И друзья, имея в виду эту цель, пошли по тесным улицам Помпеи, пробираясь к морю. Вскоре свернули они в такую часть города, где блестящие магазины стояли открытыми, соперничая между собой украшениями и изящной выставкой товаров. Повсюду, куда только проникал взор, — просвечивали сверкающие фонтаны, разбрасывающие в знойном воздухе серебристые брызги. Многочисленная толпа гуляющих, веселые группы, останавливающиеся перед каждой, более привлекательной лавкой, взад и вперед снующие рабы с бронзовыми сосудами самых изящных форм на головах, множество туземных девушек с корзинами, наполненными соблазнительными фруктами и благоухающими цветами — наполняли улицы. Длинные крытые колоннады, заменявшие у этого праздного народа наши кофейни, нарядные павильоны для продажи, где на мраморных досках стояли сосуды с вином и оливковым маслом и перед которыми, в тени натянутой над ними пурпурной ткани, были сиденья, манившие к отдыху как усталых прохожих, так и праздных зевак, — все это сегодня снова занимало и восхищало наших жизнерадостных и восторженных юношей, хотя и было им давно знакомо. Продолжая свой путь и весело болтая, очутились они на небольшой площадке, перед изящным зданием храма. За мраморной балюстрадой портика этого храма, у квадратного выступа широкого цоколя, над которым вздымались две стройные колонны, они заметили молоденькую девушку. Она сидела у самого цоколя на складном, обтянутом холстом, табурете; на коленях держала она корзину цветов, а другая корзина с цветами и кувшин с водой стояли у ее ног. Около цветочницы постепенно собралась небольшая кучка людей. Тогда она достала с земли маленький трехструнный инструмент, под мягкие звуки которого запела какую-то своеобразную песнь. При каждой паузе, она приветливо обращалась к окружающим с своей цветочной корзиночкой, предлагая купить что-нибудь и многие бросали мелкие монетки в корзиночку — кто как подаяние за ее пение, кто просто из сострадания к певице — она было слепа.



— Это моя бедная фессалийка, — сказал Главк. — Я ее еще не видал после моего возвращения в Помпею. Послушай, какой у нее милый голосок!

Когда песня, к которой они прислушивались, окончилась, Главк бросил несколько серебряных монет в корзиночку и воскликнул:

— Мне нужен этот букетик фиалок, маленькая Нидия; твой голос сегодня звучнее, чем когда-либо.

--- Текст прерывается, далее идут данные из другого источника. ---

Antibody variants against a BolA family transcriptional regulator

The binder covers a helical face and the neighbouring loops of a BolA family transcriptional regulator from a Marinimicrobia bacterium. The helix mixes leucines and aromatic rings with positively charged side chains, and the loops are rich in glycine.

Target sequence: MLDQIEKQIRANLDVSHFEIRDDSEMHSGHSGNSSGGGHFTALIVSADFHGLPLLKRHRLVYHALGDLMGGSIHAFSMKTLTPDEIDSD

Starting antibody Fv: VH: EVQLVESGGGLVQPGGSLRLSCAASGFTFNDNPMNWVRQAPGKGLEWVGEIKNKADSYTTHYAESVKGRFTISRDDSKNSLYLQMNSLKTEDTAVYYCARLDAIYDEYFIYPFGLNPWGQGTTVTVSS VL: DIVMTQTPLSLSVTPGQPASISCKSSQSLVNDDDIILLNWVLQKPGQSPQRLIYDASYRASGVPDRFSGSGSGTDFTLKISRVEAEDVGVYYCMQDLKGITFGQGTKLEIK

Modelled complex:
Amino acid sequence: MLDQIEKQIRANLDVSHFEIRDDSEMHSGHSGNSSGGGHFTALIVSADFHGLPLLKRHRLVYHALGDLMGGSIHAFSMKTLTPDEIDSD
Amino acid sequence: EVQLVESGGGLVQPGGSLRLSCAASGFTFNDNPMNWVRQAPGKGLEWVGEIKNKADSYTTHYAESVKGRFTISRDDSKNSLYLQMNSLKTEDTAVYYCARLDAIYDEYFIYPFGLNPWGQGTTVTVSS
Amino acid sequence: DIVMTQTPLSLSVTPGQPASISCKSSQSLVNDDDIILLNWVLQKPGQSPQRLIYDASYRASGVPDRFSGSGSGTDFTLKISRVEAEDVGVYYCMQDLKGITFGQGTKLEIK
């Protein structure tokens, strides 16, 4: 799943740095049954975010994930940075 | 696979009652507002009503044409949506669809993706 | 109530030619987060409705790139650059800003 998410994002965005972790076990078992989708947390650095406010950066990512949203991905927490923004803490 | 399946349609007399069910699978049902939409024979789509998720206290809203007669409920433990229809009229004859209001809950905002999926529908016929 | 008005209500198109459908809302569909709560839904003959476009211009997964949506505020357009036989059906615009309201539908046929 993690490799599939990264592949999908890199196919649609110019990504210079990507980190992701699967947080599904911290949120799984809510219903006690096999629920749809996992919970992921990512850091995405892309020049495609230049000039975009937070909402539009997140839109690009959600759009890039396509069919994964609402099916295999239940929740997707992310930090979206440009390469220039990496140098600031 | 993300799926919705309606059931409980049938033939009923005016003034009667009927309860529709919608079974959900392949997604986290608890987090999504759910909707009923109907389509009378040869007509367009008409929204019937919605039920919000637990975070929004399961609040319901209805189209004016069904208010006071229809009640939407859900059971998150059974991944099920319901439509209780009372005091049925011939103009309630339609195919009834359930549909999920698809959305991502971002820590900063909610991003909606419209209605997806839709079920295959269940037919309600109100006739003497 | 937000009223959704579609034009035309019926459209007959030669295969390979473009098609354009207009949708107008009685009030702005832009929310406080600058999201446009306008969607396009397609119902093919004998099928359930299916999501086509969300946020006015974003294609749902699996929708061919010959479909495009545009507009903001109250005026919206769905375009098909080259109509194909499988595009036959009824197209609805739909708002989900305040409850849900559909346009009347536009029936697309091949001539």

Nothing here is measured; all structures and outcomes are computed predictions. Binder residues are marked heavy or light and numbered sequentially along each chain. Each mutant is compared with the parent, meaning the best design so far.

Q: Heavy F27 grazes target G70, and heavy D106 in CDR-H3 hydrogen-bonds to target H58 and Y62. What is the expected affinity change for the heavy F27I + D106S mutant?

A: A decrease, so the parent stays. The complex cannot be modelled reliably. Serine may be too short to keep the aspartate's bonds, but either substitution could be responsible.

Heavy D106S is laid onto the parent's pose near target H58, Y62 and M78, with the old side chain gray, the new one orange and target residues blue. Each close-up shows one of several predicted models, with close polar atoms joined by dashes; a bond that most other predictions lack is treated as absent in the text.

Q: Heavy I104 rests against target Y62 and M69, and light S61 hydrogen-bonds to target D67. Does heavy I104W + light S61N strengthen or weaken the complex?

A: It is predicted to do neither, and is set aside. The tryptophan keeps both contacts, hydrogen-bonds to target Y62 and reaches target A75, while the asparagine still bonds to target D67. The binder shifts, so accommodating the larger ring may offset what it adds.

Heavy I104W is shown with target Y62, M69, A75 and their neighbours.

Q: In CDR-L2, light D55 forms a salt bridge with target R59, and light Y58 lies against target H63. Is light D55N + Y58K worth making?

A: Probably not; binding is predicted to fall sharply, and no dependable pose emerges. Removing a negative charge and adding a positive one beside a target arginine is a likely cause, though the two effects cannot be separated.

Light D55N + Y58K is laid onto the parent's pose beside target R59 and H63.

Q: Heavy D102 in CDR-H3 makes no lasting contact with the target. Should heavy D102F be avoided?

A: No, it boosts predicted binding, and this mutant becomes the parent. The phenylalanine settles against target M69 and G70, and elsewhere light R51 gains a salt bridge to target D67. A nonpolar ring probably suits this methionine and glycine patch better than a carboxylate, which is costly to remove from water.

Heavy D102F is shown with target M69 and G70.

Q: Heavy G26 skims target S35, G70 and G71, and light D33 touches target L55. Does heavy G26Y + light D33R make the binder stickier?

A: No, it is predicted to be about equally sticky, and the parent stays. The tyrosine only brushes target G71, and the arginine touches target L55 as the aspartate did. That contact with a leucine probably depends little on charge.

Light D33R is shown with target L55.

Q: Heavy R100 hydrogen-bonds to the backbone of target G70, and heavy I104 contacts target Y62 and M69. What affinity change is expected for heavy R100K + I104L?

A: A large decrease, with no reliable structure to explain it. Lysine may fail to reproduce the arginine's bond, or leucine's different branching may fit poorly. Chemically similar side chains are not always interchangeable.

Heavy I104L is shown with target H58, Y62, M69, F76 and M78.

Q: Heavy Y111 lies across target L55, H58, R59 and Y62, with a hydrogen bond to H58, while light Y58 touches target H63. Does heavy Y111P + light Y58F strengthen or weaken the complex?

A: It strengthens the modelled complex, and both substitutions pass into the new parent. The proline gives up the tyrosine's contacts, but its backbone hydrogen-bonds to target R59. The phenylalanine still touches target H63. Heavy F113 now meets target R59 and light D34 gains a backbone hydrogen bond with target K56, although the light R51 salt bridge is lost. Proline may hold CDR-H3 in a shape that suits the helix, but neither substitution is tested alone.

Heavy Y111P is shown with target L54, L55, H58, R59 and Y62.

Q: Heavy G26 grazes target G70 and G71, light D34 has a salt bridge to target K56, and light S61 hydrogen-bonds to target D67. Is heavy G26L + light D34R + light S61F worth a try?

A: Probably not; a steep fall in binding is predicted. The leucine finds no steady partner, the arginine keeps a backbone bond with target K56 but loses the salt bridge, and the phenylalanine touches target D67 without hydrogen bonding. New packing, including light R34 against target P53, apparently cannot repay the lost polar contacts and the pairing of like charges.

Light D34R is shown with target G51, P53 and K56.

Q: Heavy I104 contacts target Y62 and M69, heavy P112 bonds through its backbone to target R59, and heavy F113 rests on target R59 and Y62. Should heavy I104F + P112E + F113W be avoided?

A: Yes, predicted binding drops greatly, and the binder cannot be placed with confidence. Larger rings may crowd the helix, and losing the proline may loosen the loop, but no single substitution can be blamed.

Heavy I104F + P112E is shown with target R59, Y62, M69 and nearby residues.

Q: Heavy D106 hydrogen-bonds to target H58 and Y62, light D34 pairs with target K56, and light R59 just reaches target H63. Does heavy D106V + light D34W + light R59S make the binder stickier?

Едва заслышала слепая хорошо знакомый голос афинянина, как она повернулась в его сторону и спросила:

— Так ты уже вернулся?

— Да, дитя мое, всего несколько дней, что я опять в Помпее. Сад мой по-прежнему нуждается в твоем уходе, — надеюсь, ты посетишь его завтра. И помни — в моем доме никаких венков, кроме сплетенных искусными руками Нидии, не должно быть!